WINDHOEK (Reuters) – Dirk Mudge, a white Namibian who began his political life with the pro-Apartheid National Party but later lobbied for Namibia’s independence from South African white-minority rule, has died after contracting COVID-19, aged 92.
He died in a hospital in the capital Windhoek late on Tuesday.
A polarising figure, Mudge’s opponents accused him of delaying Namibia’s independence from neighbour South Africa by setting up a 1975–77 national conference.
It aimed to make small reforms that would appease Namibia’s indigenous population and prevent a full-scale independence war with rebels.

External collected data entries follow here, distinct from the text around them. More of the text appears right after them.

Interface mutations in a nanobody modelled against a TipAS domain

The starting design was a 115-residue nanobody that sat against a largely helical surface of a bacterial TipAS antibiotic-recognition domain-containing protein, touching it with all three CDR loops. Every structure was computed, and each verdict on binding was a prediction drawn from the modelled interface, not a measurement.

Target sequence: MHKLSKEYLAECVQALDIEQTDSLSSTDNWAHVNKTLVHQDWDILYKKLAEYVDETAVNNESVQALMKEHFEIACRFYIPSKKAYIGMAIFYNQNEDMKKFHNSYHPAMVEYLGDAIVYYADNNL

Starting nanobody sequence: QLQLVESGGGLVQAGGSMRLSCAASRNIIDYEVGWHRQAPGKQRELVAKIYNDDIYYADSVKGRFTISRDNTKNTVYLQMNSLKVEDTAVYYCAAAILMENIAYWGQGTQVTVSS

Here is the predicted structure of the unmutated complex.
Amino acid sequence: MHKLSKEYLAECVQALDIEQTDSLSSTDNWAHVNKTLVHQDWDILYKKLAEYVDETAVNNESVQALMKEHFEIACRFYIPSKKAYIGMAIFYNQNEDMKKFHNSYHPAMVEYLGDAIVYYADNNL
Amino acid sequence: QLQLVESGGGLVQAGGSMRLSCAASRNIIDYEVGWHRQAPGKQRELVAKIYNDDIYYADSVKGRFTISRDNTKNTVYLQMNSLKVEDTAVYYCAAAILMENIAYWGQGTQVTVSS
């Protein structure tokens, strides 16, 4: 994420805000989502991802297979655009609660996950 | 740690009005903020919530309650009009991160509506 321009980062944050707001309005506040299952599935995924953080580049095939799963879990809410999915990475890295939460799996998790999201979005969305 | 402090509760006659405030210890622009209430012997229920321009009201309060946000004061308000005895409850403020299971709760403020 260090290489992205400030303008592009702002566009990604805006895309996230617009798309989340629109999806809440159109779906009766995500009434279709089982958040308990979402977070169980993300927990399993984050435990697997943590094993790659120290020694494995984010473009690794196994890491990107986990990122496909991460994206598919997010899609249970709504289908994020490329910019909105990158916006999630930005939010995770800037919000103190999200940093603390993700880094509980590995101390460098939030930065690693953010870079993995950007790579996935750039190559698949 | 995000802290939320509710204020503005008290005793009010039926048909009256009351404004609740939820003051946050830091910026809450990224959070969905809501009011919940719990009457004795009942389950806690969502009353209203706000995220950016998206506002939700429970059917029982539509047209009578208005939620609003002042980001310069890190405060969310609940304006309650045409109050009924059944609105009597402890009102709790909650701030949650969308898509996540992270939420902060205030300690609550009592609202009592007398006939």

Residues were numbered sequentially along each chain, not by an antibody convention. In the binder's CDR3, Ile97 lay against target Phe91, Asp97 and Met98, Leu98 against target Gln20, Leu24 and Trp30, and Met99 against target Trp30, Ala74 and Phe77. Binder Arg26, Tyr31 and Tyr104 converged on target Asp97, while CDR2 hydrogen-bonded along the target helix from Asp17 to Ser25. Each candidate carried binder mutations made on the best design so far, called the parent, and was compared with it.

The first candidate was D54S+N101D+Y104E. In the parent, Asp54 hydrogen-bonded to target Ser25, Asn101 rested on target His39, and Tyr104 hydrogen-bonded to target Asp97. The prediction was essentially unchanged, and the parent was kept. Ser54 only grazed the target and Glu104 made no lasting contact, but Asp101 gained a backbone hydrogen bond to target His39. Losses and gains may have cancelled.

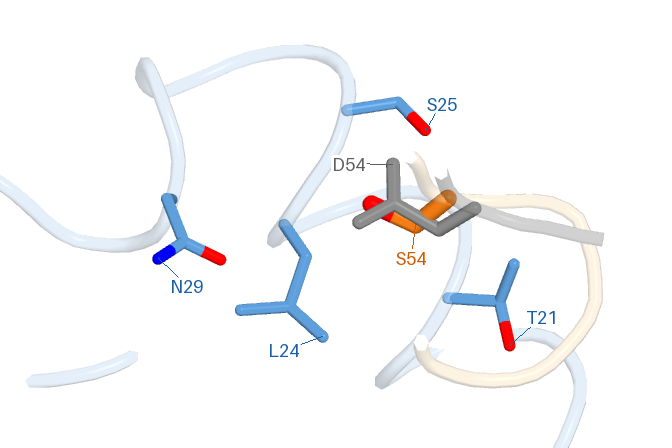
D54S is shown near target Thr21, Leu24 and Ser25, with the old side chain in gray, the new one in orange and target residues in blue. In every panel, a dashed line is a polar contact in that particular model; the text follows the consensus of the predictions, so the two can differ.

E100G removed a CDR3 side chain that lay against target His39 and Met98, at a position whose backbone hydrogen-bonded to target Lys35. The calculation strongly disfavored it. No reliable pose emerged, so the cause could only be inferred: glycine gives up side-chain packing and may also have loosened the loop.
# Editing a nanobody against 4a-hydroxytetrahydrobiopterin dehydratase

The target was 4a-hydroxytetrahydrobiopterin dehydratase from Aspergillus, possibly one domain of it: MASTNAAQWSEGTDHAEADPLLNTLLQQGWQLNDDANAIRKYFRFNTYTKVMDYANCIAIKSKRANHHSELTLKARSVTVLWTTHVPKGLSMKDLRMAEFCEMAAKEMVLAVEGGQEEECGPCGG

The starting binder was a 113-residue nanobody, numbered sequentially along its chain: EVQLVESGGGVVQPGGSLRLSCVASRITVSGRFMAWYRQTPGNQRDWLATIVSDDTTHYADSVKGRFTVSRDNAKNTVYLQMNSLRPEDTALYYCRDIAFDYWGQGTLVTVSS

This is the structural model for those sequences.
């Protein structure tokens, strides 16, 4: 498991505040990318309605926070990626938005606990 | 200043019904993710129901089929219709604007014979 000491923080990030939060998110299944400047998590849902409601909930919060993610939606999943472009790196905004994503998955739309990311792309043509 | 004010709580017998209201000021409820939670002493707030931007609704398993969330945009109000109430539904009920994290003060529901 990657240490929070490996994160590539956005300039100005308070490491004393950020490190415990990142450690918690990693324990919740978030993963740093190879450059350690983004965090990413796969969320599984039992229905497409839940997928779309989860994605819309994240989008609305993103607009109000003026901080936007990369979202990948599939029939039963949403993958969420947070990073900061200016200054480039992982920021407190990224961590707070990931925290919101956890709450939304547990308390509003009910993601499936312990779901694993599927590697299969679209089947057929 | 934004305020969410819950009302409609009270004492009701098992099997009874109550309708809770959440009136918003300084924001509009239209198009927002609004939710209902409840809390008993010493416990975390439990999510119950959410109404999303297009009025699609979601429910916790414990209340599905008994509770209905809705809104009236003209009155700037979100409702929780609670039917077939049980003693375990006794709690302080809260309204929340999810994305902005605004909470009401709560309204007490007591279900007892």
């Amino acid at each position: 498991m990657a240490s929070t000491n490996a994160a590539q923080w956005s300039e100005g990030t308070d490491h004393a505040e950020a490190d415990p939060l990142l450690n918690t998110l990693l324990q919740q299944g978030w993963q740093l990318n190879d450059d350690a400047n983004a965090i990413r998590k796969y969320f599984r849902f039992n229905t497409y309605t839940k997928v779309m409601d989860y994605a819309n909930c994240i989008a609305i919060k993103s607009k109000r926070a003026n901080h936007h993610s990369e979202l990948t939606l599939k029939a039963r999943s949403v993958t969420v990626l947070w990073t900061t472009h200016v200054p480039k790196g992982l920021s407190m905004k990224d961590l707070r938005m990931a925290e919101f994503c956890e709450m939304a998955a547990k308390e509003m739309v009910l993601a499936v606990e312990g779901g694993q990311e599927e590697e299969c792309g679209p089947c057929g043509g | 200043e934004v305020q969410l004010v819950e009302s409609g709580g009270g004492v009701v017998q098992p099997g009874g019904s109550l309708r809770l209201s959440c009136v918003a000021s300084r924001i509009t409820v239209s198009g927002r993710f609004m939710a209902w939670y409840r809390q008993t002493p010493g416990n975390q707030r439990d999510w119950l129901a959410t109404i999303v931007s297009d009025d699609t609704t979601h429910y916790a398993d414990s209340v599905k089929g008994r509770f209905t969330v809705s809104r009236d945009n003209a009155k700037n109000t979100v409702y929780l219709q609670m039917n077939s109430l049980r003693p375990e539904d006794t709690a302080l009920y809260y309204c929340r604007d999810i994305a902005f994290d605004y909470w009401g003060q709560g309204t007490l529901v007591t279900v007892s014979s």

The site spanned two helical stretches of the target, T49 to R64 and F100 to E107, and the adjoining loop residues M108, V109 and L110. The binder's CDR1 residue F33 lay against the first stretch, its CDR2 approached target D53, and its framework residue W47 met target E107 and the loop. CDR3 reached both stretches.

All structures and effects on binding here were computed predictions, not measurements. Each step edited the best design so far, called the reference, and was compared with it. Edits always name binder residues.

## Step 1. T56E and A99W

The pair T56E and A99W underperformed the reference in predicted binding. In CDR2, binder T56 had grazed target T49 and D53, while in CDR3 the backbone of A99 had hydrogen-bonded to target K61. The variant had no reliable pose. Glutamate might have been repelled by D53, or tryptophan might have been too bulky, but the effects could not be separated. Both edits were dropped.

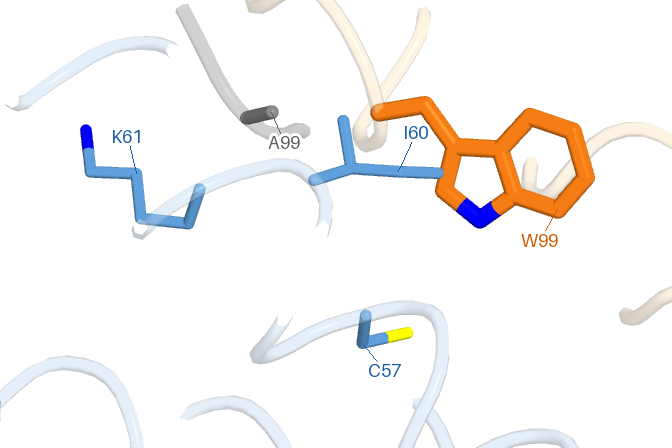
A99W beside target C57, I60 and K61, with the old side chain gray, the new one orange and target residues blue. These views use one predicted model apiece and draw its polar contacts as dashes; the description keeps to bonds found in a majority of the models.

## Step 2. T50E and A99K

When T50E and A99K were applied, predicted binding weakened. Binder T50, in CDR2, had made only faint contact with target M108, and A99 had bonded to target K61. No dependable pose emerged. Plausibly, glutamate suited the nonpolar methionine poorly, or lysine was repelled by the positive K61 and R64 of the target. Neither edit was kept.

Namibia, a former German colony, had been run by South Africa since World War I, when the latter was under British imperial rule. It only achieved independence in 1990, nearly six decades after Britain relinquished control of South Africa, whose settler Afrikaner community went on to create Apartheid.
Mudge joined the Namibian branch of the white nationalist party in 1955, but later realised that its white rulers’ best interests lay in negotiating with the black majority to open up to democracy – much as F.W. de Klerk later did in South Africa.
“Although we represented different political backgrounds and ideals … Dirk Mudge … was a leader who was willing to make compromises in the interest of peace and a new Namibia,” Namibian President Hage Geingob said in a statement.
Mudge was a member of the Constituent Assembly, which drafted Namibia’s constitution after the 1989 election that led to the country’s independence a year later.